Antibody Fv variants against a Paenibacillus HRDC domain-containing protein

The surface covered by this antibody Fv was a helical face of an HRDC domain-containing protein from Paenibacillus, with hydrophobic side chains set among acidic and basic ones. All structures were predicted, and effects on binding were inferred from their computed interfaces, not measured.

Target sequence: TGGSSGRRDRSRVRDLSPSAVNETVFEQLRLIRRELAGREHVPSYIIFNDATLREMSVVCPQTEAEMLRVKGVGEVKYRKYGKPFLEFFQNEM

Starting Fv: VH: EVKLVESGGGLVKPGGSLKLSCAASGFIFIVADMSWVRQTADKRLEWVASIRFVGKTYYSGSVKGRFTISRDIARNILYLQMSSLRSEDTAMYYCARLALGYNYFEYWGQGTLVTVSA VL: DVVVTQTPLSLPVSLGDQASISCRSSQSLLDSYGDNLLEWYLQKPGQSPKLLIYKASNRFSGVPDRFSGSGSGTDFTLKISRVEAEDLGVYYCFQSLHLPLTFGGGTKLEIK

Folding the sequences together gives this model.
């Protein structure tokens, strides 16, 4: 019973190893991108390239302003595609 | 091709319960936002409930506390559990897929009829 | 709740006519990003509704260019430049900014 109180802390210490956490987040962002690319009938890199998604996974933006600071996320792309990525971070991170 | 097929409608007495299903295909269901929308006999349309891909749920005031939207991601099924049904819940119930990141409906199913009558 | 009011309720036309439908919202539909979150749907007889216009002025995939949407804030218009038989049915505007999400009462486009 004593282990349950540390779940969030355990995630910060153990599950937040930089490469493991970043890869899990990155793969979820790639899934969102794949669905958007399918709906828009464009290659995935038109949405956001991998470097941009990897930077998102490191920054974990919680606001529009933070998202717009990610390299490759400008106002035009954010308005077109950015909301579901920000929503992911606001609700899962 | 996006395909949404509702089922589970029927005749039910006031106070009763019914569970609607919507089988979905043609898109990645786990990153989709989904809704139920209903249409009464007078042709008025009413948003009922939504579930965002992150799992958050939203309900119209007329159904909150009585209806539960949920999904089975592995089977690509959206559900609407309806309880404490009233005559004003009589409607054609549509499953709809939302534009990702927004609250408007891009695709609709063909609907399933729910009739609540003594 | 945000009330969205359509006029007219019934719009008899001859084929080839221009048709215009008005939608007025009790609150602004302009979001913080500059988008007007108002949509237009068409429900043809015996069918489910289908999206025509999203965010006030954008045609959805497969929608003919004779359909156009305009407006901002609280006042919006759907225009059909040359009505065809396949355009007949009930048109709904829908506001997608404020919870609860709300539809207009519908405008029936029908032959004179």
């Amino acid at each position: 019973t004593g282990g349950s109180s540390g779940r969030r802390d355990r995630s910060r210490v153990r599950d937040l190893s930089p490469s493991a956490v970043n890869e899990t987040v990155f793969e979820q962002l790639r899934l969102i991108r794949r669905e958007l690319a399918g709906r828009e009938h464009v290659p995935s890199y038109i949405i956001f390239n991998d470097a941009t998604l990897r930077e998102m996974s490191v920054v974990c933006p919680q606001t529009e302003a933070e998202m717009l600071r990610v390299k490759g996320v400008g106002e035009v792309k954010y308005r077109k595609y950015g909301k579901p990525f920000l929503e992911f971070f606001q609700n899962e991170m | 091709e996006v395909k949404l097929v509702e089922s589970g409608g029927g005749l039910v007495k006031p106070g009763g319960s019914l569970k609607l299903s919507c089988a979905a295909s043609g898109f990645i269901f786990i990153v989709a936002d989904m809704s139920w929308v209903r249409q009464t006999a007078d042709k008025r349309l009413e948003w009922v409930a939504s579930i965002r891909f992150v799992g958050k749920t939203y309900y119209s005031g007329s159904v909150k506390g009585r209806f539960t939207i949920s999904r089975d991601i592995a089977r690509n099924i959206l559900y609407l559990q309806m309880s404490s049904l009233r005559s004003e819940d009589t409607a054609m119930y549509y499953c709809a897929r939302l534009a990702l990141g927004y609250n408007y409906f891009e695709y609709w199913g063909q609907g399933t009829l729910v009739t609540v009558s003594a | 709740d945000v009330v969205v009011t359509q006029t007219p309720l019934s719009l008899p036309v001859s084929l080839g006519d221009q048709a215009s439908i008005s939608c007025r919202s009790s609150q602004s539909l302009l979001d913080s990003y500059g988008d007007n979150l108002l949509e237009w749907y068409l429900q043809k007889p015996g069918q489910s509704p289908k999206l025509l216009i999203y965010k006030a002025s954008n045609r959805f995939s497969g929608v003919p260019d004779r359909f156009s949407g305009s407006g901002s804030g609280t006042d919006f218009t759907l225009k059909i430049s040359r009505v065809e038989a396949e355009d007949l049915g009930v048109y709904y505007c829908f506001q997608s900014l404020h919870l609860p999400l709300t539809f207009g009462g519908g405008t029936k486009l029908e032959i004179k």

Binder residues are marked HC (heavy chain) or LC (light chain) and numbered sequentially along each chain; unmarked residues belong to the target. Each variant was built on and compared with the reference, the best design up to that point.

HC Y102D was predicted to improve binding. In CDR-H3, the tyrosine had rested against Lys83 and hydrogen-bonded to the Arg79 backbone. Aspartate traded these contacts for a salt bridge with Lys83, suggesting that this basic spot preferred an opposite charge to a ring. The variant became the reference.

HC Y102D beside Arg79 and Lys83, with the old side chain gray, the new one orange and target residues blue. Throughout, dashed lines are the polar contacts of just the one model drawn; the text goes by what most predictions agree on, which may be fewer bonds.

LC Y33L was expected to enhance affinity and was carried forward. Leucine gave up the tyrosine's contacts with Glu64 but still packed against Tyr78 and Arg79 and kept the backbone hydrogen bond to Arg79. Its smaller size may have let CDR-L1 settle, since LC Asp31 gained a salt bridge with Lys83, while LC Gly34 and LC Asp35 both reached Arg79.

§ Work order: Pull every line with the string "domain" from the data above.

§ Reply to the exercise:
Antibody Fv variants against a Paenibacillus HRDC domain-containing protein
The surface covered by this antibody Fv was a helical face of an HRDC domain-containing protein from Paenibacillus, with hydrophobic side chains set among acidic and basic ones. All structures were predicted, and effects on binding were inferred from their computed interfaces, not measured.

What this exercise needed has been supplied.